Data Block Start
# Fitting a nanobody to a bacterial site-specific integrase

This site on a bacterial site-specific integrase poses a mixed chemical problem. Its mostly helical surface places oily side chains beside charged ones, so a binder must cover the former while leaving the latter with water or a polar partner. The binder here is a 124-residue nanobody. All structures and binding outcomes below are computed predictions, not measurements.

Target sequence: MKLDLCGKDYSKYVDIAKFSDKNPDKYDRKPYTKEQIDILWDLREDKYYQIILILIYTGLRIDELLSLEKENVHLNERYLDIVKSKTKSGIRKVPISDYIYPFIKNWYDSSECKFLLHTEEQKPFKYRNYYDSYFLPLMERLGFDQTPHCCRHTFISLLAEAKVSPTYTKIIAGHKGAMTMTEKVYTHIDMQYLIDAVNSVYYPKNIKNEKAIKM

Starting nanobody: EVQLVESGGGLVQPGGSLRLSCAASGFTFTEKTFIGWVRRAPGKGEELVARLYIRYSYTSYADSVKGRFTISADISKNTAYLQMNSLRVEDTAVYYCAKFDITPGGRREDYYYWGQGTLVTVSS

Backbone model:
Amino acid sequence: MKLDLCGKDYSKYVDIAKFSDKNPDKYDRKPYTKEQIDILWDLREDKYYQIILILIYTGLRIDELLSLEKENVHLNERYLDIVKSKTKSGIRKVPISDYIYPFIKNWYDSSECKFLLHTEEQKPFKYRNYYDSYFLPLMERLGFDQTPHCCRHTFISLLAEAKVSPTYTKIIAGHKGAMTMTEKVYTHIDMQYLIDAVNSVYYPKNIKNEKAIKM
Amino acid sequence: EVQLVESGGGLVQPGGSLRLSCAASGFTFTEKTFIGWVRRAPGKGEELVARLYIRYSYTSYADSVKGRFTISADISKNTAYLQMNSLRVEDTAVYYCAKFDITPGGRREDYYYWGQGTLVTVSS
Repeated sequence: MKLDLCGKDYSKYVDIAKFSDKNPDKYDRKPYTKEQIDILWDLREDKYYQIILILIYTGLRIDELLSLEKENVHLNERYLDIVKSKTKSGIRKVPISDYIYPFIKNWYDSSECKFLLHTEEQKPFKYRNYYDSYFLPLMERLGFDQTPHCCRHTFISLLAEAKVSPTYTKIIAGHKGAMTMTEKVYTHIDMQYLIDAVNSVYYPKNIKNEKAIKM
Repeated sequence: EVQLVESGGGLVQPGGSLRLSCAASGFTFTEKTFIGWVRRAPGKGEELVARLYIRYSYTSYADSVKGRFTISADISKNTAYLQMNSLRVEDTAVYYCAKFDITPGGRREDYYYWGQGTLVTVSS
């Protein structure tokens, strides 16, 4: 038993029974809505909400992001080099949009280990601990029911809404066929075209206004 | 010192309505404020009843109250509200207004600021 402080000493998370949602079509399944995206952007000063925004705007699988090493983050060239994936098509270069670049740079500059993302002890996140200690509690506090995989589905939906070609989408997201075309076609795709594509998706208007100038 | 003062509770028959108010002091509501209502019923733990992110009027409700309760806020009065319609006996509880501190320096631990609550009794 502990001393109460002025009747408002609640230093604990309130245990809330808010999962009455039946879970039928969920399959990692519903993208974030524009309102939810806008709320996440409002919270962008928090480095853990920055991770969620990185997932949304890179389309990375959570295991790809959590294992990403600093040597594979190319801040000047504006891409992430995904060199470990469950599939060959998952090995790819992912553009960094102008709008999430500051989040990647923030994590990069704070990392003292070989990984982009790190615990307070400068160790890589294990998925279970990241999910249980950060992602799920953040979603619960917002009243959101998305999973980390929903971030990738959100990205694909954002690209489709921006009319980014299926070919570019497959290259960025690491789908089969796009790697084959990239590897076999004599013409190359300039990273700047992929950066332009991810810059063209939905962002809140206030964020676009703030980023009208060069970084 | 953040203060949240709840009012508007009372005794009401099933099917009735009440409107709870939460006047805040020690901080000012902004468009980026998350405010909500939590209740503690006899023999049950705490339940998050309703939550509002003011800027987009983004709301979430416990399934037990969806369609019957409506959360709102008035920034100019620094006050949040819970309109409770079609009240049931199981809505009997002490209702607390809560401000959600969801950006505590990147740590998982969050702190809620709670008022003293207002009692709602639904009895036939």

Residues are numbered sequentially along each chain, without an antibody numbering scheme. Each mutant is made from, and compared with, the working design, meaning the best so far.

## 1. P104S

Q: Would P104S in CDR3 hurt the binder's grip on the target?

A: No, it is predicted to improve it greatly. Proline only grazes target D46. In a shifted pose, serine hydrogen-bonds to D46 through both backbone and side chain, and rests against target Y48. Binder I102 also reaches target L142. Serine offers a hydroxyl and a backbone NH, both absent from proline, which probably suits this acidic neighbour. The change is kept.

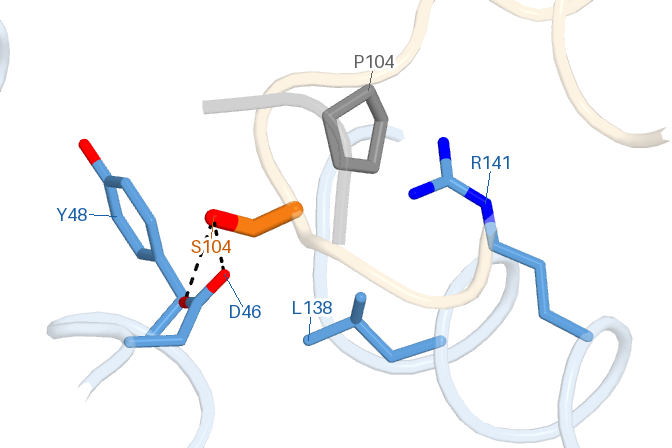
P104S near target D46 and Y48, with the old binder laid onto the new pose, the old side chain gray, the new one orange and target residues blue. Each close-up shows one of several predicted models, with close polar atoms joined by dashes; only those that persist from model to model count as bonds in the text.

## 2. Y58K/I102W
Data Block End
**What to produce:** Check each line above for the string "Repeated" and copy the ones that have it.

**Task solution:**
Repeated sequence: MKLDLCGKDYSKYVDIAKFSDKNPDKYDRKPYTKEQIDILWDLREDKYYQIILILIYTGLRIDELLSLEKENVHLNERYLDIVKSKTKSGIRKVPISDYIYPFIKNWYDSSECKFLLHTEEQKPFKYRNYYDSYFLPLMERLGFDQTPHCCRHTFISLLAEAKVSPTYTKIIAGHKGAMTMTEKVYTHIDMQYLIDAVNSVYYPKNIKNEKAIKM
Repeated sequence: EVQLVESGGGLVQPGGSLRLSCAASGFTFTEKTFIGWVRRAPGKGEELVARLYIRYSYTSYADSVKGRFTISADISKNTAYLQMNSLRVEDTAVYYCAKFDITPGGRREDYYYWGQGTLVTVSS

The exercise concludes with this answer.